:: WHAT IS EXPECTED ::
Report back each line of the data that contains the word "does".

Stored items
--- START ---

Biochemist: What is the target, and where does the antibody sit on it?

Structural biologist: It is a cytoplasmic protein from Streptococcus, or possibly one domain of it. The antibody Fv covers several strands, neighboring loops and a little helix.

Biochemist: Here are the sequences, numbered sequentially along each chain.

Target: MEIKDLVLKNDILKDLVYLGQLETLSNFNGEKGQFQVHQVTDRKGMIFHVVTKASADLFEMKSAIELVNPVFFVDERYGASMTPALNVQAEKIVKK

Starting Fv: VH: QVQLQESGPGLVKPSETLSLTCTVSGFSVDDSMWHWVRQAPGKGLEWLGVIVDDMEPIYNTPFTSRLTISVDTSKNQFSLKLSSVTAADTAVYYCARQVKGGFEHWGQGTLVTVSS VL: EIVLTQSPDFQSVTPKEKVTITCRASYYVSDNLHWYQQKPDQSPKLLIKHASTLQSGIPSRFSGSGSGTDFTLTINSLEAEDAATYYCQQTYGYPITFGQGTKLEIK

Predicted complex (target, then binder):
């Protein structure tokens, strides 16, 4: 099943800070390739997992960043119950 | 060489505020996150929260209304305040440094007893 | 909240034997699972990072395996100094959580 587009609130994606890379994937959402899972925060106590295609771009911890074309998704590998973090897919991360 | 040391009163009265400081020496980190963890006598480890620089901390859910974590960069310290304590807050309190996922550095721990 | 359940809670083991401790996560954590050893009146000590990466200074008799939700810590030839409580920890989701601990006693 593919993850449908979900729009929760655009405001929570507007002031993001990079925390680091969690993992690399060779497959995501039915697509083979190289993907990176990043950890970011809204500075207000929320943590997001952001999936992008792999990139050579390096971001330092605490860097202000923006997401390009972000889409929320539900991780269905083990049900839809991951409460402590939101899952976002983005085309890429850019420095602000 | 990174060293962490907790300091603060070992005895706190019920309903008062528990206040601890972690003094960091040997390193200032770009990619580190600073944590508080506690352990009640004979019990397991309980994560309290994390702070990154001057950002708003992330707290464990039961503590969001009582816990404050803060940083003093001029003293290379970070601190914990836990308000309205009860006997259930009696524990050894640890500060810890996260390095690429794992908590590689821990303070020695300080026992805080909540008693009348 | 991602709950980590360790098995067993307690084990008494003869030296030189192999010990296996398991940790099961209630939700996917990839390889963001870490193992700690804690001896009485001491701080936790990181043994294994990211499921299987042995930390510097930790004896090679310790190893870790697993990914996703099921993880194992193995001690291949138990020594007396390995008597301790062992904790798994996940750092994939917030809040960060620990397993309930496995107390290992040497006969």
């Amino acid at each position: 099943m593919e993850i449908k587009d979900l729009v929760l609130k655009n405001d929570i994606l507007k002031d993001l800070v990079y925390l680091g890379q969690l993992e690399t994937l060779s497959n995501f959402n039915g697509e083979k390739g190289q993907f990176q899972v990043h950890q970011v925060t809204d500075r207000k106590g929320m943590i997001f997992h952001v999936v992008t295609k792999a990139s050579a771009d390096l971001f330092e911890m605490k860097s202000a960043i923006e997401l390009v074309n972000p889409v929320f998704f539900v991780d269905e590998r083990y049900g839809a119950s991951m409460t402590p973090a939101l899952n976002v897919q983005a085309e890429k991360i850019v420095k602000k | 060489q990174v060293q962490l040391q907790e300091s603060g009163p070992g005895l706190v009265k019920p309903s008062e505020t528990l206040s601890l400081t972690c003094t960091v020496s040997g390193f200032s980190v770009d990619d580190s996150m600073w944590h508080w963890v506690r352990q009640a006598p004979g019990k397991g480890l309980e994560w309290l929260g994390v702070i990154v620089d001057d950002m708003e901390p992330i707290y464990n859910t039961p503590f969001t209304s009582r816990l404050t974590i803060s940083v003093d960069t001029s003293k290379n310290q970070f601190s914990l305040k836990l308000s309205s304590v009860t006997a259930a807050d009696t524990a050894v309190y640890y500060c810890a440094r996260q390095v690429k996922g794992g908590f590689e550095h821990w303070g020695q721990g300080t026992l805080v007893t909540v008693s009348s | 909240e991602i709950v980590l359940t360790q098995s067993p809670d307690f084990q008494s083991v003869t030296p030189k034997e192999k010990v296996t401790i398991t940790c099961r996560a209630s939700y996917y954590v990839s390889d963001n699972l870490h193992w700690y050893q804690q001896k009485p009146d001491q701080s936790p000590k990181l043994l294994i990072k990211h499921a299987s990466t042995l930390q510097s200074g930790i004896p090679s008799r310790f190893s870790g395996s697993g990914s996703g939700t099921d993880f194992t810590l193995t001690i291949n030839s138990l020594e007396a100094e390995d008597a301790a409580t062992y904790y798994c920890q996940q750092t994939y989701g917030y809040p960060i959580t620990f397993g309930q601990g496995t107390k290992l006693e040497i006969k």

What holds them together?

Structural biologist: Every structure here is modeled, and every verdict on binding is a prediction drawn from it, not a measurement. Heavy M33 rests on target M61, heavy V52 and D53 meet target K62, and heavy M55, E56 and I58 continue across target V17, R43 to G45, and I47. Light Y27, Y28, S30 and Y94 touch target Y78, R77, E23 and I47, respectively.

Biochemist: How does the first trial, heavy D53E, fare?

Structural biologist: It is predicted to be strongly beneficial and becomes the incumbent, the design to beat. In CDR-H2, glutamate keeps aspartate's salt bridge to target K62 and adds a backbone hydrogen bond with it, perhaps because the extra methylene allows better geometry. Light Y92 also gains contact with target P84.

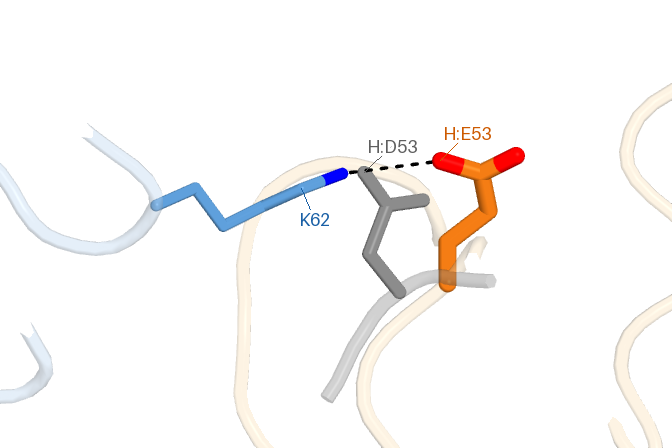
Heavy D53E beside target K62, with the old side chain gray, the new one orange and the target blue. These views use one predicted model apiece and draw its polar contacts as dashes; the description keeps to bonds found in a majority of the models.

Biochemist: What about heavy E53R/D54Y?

--- END ---

:: EXPECTED OUTPUT ::
Biochemist: What is the target, and where does the antibody sit on it?
Biochemist: How does the first trial, heavy D53E, fare?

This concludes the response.